El menor se giró, pálido por el susto que se acababa de llevar. Everett lo miraba con una ceja arqueada y los brazos entrecruzados mientras permanecía recargado en el umbral de la puerta.
—¿Por qué lo atacaste? —preguntó.
Everett se encogió de hombros.
—No me gusta que te lastimen, Matt.
Matthew se sonrojó. No pensaba que escucharía a su hermano expresar esa clase de afecto.
—Pero tampoco tenía que haber...
—Solo está dormido. No deberías preocuparte. De hecho, ni lo va a recordar, ¡así que vamos! Ve a tocar el piano y relájate —sonrió.

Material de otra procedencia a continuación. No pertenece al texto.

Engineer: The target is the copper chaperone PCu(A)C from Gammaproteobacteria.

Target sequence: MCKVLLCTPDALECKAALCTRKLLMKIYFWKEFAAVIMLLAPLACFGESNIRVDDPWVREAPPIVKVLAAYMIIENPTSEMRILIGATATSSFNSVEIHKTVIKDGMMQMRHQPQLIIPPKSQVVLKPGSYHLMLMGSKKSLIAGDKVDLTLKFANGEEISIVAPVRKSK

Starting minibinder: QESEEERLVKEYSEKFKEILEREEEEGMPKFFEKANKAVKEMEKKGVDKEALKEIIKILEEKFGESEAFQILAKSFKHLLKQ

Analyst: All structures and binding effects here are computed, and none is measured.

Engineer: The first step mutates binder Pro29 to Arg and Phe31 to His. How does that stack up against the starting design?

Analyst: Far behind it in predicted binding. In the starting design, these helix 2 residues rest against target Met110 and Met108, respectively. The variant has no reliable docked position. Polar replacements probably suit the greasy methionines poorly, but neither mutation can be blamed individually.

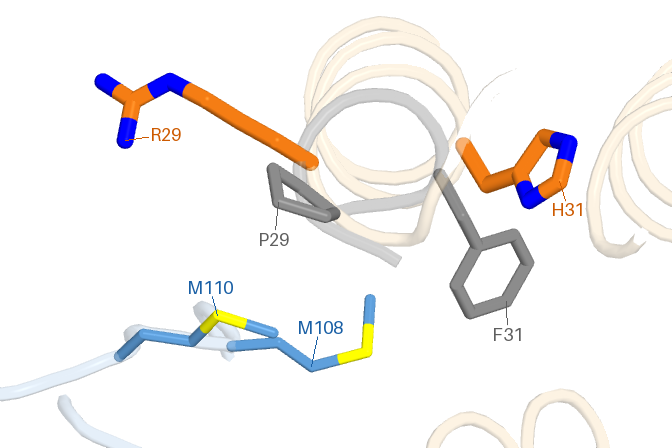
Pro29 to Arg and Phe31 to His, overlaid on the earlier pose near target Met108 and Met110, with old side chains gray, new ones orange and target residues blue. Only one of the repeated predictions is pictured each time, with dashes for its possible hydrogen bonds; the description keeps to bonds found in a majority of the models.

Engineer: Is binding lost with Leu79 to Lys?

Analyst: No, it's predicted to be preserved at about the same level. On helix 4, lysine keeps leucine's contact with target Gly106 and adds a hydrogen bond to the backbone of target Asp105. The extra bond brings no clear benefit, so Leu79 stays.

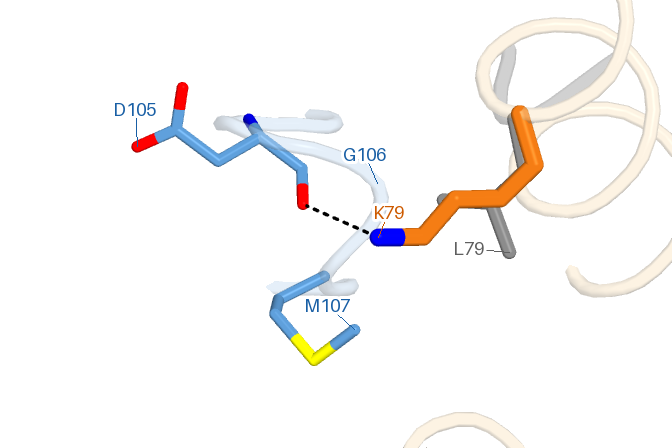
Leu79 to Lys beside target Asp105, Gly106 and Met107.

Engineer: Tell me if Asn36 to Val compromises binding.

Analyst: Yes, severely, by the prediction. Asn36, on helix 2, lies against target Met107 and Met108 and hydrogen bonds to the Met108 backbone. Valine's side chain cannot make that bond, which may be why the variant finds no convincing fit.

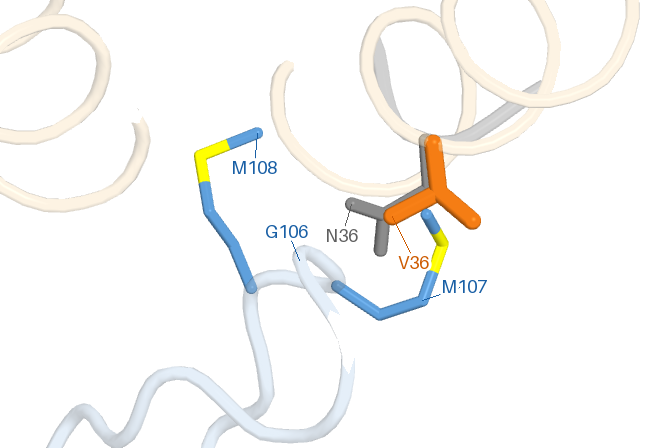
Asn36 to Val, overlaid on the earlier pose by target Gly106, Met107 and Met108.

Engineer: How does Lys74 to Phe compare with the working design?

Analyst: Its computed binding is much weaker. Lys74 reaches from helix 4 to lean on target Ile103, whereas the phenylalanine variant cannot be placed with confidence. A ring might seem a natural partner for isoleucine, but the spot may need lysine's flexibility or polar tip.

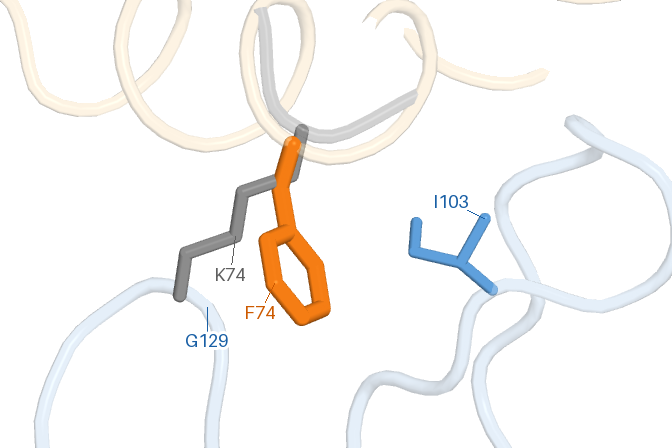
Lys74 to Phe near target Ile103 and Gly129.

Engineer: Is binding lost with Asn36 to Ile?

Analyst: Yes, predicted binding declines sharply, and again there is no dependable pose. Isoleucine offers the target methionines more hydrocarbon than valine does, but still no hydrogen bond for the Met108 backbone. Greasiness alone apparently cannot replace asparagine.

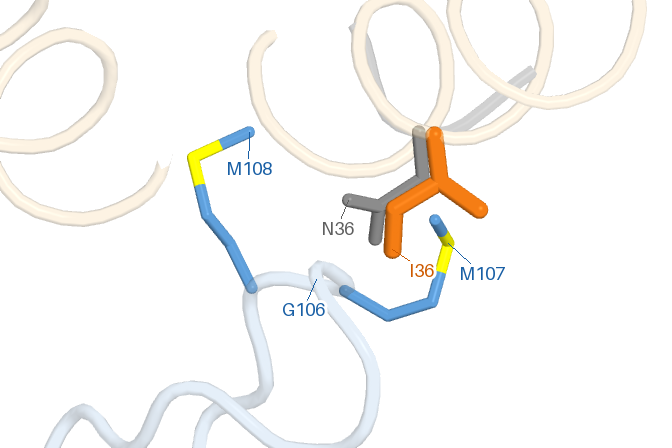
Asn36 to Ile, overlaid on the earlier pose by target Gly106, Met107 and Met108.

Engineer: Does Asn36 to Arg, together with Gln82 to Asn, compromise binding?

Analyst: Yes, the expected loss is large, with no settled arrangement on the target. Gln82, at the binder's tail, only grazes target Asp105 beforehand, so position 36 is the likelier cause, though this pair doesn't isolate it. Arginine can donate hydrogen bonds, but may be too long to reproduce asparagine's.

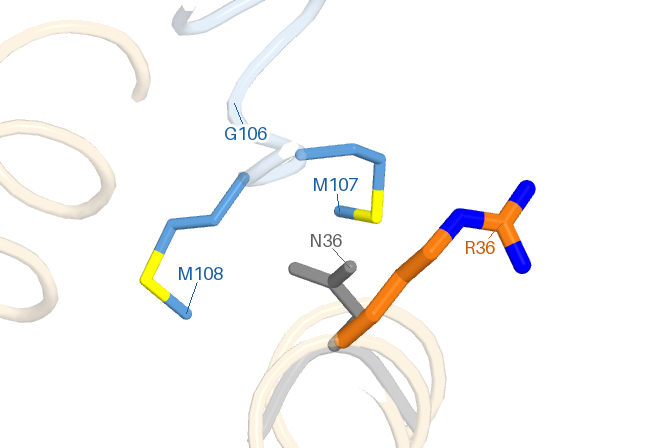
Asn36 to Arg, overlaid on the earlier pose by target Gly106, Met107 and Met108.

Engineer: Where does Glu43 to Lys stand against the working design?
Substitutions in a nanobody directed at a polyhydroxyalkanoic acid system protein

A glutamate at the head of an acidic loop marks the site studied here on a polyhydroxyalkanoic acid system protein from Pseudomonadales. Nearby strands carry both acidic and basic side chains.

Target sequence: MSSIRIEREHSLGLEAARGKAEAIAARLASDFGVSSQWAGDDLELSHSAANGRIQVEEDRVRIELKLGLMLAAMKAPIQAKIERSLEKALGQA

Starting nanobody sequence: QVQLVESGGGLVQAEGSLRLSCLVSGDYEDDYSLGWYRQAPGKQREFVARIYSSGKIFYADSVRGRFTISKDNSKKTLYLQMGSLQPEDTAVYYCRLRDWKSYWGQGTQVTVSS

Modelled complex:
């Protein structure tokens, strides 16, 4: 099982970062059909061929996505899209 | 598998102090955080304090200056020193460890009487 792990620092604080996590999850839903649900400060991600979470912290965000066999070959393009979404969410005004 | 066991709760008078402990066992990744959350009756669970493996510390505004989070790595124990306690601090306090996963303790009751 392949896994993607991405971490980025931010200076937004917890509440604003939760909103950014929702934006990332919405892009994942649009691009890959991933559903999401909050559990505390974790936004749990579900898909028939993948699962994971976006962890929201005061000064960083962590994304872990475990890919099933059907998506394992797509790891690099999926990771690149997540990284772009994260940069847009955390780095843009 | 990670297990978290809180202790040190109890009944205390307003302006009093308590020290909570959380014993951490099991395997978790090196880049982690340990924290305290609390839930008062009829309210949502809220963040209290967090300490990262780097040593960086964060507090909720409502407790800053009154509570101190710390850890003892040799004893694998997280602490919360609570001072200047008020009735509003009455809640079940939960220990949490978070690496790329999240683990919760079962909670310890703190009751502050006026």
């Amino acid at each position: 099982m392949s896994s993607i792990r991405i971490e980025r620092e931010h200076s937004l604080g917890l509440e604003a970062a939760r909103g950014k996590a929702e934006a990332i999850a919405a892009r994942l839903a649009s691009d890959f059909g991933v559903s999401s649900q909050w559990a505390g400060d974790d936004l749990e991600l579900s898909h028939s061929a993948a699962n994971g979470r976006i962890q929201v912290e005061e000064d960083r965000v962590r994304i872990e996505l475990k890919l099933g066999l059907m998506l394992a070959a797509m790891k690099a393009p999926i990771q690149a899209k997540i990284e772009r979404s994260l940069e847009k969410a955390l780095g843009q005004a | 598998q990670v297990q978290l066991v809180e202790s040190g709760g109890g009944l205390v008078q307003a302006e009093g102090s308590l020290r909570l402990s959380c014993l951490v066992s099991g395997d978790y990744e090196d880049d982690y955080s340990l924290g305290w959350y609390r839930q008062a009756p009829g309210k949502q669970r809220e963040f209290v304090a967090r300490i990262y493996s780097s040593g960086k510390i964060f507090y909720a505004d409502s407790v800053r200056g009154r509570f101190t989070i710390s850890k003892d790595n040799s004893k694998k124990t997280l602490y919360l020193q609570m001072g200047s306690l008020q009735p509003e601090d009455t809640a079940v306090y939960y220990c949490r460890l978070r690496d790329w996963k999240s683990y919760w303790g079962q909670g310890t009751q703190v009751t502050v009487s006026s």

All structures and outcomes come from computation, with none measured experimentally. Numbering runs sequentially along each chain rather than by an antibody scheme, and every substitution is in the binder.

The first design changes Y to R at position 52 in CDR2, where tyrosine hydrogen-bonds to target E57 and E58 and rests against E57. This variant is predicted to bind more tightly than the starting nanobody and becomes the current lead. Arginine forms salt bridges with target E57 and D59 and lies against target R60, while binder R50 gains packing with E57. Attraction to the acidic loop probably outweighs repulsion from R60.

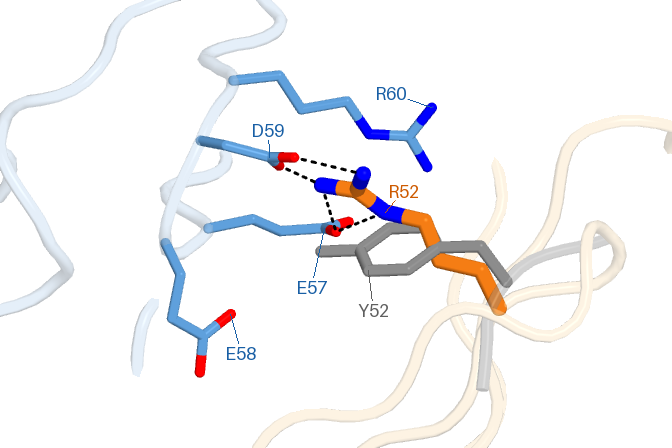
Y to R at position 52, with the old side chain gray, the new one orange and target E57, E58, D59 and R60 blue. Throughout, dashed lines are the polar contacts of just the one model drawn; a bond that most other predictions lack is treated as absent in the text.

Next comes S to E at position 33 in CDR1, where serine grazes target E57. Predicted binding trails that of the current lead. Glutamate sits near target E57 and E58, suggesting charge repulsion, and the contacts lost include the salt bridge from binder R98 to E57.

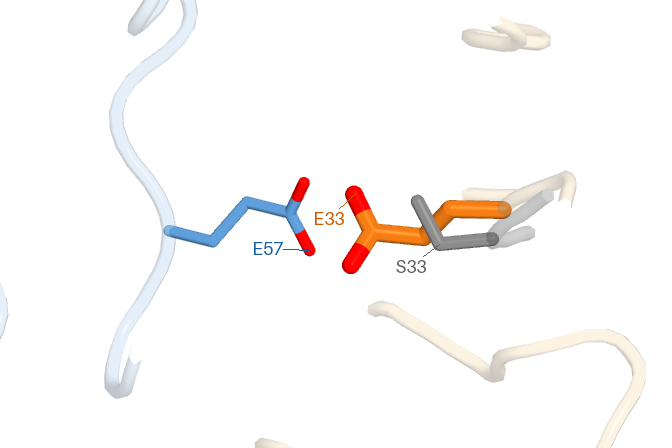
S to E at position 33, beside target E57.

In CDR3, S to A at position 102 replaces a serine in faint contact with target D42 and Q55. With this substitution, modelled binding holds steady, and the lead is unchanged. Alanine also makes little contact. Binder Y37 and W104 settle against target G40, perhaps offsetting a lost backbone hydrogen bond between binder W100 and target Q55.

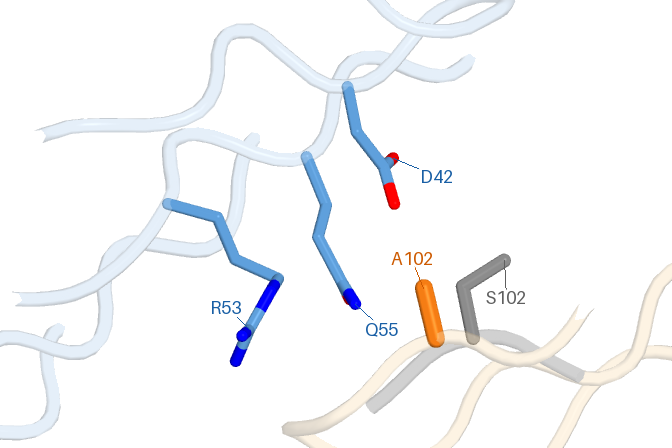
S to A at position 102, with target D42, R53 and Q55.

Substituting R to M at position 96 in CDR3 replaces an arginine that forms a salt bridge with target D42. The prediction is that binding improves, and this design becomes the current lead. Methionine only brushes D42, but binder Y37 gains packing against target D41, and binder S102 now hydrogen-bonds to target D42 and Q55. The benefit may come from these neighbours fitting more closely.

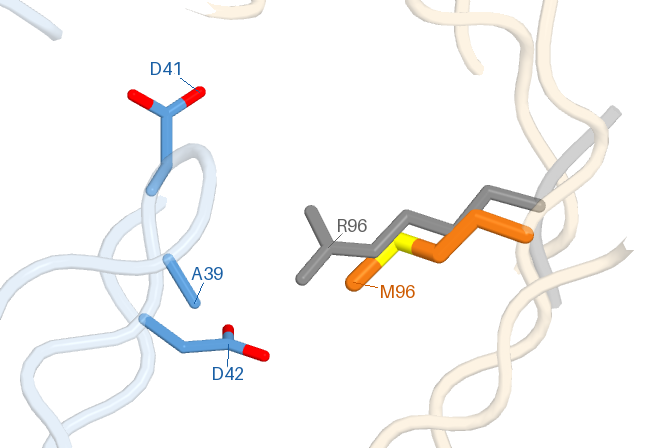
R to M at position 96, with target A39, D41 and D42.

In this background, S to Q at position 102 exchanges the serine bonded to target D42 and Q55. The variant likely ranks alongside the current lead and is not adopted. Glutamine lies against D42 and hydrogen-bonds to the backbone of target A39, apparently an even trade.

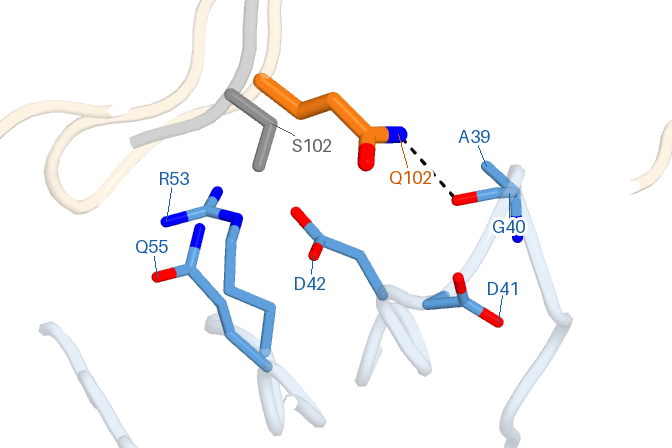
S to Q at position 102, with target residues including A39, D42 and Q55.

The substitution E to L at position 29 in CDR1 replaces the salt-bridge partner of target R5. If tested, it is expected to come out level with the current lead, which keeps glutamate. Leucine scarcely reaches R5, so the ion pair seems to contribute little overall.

Matthew asintió y ambos salieron del estudio.
—Por cierto —agregó el rubio—, ¿tomaste mi libro del Lenguaje de las flores?
El chico se sonrojó.
—Es para una tarea —respondió apenado.
—¿Y la chica es bonita?
—Mucho... —murmuró desviando la mirada.
Everett sonrió.
—Más te vale que me devuelvas el libro cuando lo termines de usar. —Y con esas palabras, Everett subió a su habitación, encerrándose en ella.
Matthew se quedó estático.
Tenía sentimientos encontrados, pero tampoco podía ocultar que él había enviado el ramo de gardenias a Anneliese Beaumont.